Tampoco tuvo sospechas el lunes cuando fue a trabajar y sólo tres personas habían ido a la oficina. La que estaba más cerca suyo era Olga, que estaba sentada, casi acurrucada en su silla, sin decir una palabra. En un momento nuestra protagonista casi se anima a acercarse a charlar, pero no quiso ponerse en una situación incómoda, o exponerse a las burlas de su compañera, por lo que se quedó trabajando sin hablar con nadie.
Así pasaron los días. La gente se acostumbró a la falta de sonido y volvió a la rutina, adaptándose como más podían. Clases públicas de lenguaje de señas fueron la medida oficial tomada por el gobierno. La explicación científica fue vaga e inexacta. Nadie la entendió, por supuesto, porque en realidad nadie había podido elaborar una teoría real al respecto.

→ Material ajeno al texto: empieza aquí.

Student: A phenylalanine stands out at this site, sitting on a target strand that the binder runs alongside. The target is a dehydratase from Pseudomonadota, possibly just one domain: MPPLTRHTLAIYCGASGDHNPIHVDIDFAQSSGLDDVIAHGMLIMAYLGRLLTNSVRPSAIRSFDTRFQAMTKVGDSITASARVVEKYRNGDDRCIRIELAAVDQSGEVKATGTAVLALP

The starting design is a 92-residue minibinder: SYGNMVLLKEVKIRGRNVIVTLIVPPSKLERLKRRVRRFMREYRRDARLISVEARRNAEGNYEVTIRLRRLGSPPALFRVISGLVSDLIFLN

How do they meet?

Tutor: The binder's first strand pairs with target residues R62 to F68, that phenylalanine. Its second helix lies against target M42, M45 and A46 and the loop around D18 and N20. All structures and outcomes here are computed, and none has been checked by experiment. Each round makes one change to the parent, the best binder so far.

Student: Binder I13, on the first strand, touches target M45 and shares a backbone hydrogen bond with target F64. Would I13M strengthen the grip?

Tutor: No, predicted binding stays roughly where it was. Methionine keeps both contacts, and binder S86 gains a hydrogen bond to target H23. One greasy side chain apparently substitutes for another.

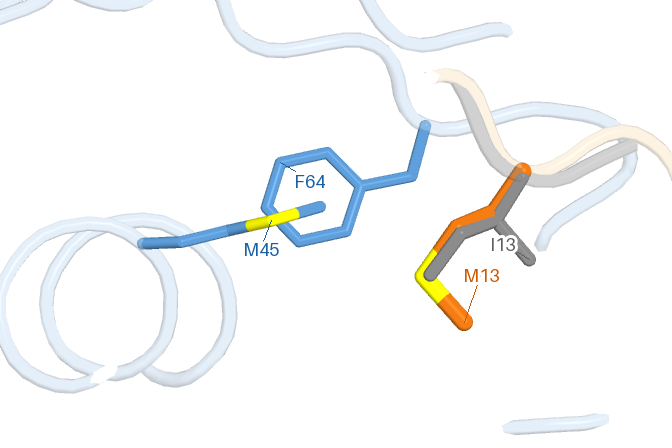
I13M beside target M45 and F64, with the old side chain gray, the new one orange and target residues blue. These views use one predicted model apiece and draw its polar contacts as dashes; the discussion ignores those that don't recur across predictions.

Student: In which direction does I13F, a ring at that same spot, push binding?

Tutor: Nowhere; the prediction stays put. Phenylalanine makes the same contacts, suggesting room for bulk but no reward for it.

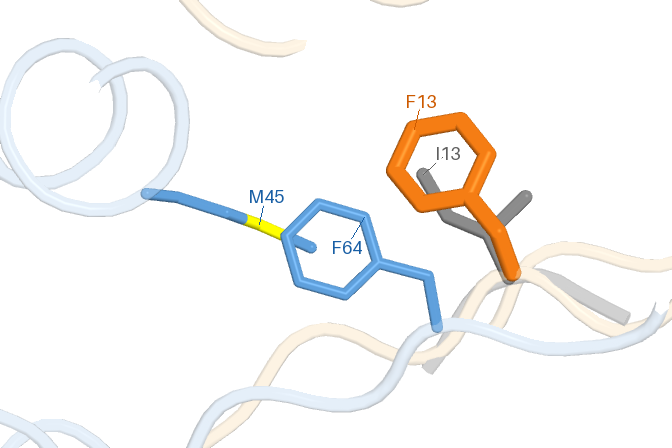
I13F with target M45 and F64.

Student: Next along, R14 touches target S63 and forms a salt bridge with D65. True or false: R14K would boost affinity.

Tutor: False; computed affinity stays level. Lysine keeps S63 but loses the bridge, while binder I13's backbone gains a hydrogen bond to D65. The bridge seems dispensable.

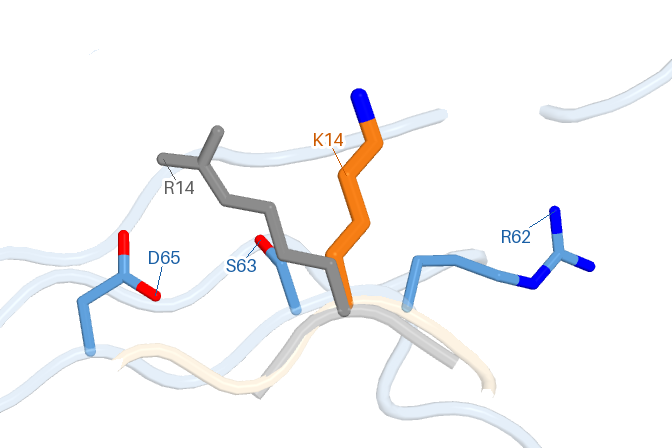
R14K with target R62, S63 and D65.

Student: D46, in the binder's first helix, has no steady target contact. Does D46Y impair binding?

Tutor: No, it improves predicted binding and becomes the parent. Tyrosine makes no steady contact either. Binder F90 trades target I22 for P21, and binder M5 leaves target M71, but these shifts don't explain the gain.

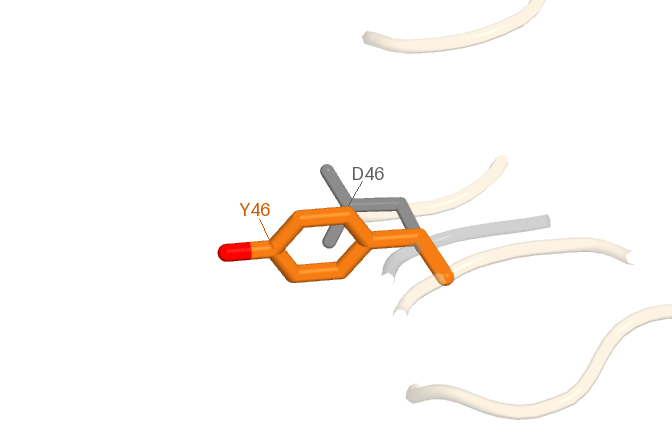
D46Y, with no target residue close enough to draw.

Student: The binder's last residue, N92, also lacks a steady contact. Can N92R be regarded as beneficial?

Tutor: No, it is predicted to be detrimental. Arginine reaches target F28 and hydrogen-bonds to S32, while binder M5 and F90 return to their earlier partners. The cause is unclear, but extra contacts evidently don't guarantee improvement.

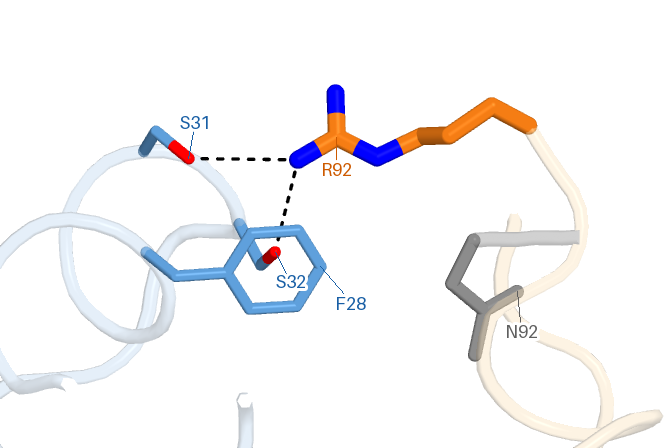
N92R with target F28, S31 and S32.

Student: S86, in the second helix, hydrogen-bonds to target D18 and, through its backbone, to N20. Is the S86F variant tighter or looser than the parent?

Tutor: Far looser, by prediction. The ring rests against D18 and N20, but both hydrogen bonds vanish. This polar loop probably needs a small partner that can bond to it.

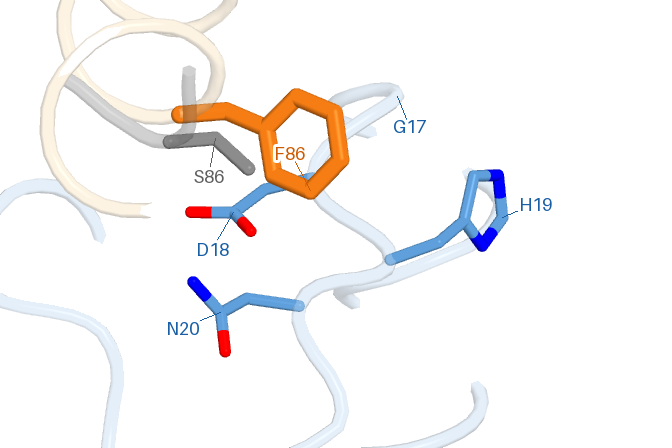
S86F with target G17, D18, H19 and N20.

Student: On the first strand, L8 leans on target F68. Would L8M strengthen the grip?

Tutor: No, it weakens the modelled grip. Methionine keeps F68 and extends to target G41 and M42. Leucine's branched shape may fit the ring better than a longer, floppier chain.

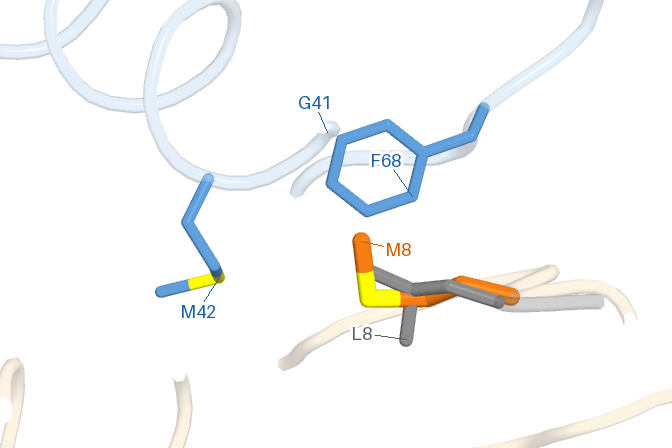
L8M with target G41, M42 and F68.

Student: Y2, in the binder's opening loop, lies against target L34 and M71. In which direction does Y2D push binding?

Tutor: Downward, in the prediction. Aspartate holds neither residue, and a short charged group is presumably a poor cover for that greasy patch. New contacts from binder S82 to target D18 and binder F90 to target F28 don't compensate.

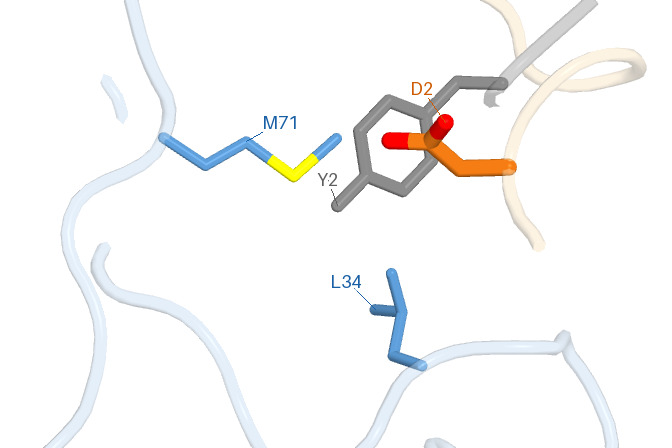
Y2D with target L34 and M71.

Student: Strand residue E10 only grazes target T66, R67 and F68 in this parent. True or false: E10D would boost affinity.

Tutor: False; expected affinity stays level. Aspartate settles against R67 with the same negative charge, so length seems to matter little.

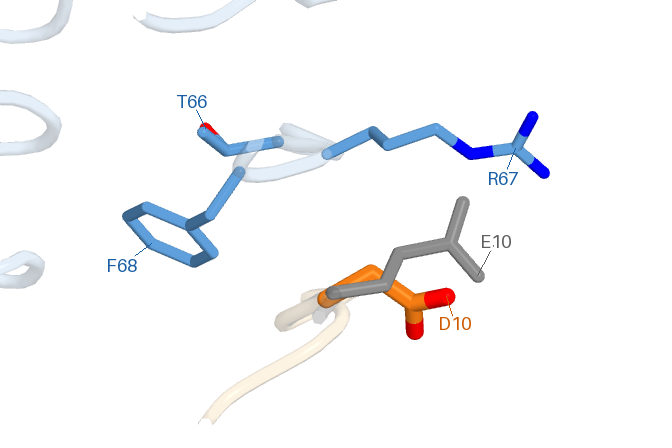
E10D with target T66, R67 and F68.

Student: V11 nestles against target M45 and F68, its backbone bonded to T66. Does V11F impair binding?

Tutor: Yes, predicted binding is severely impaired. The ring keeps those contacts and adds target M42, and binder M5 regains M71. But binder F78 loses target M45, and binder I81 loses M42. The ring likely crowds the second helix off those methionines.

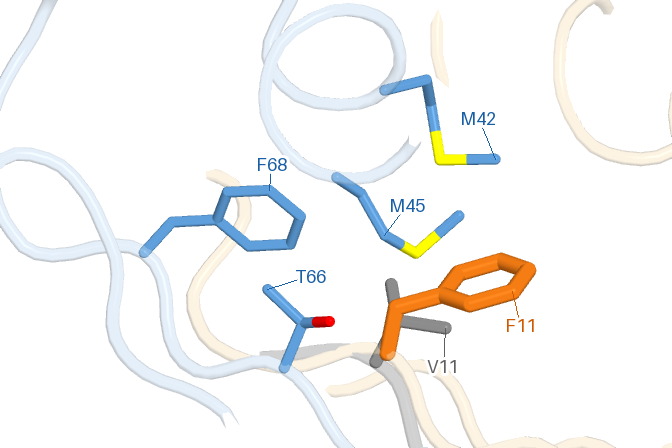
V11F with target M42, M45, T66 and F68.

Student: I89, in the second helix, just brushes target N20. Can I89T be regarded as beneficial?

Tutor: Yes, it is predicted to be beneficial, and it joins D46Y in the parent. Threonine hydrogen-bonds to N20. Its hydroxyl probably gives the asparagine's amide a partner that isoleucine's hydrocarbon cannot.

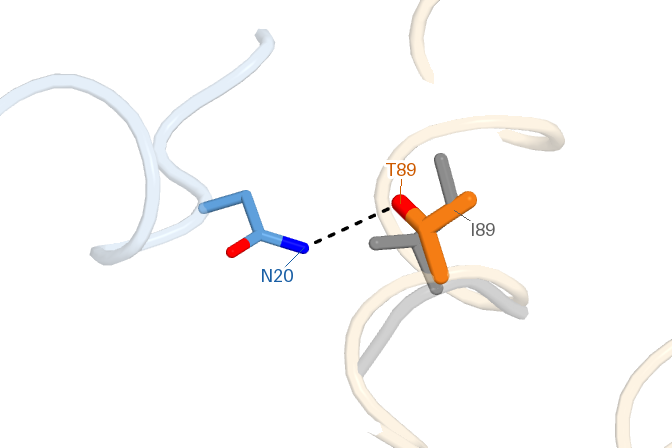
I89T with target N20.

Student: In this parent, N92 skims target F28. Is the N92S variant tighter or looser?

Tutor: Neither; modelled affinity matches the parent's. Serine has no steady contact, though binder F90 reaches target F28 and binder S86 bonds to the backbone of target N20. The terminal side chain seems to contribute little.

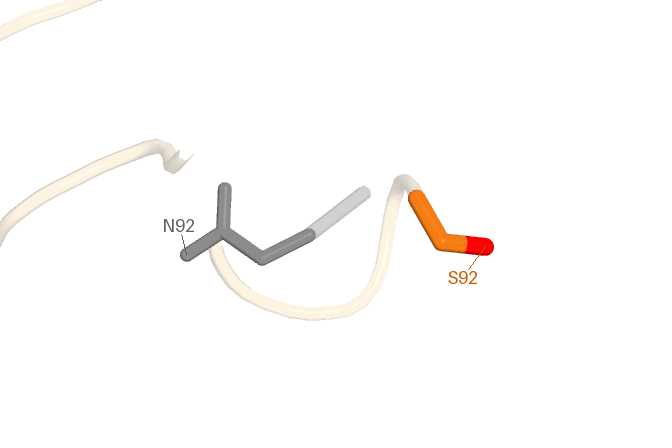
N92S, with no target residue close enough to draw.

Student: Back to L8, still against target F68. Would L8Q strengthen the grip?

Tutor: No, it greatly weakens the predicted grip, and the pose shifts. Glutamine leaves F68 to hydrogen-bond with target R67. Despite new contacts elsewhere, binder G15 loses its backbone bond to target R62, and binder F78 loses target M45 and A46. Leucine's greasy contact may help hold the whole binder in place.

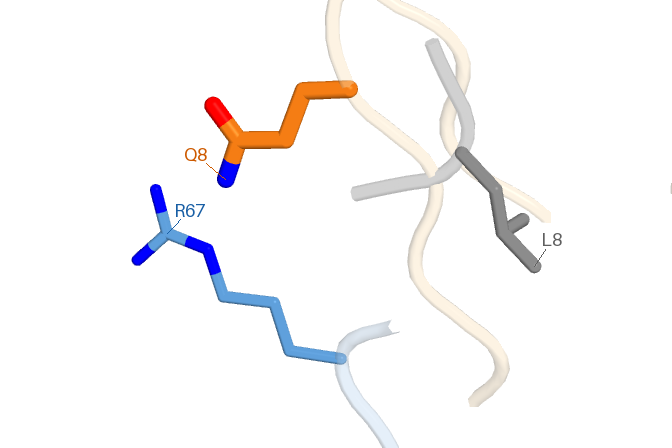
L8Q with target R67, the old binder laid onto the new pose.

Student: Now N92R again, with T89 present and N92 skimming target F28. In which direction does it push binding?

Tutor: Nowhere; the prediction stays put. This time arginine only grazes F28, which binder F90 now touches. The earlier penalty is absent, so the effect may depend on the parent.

La versión general, un poco fantástica pero quizá la más acertada, fue que los sonidos se habían ido acabando, hasta que un día no quedó ninguno. El rock, el tango, el molesto o dulce timbre de una voz, los llantos de un bebé recién nacido, un maullido a las tres de la mañana, quizá serían cosas para contarles a los nietos.

Freddy nunca se enteró. Murió una semana después sola, sobre su edredón tejido. Después de todo, la soledad y los problemas cardíacos no son una buena combinación. Ella nunca se dio cuenta. Nada había cambiado en su mundo, de todas formas nadie iba a volver a pronunciar su nombre.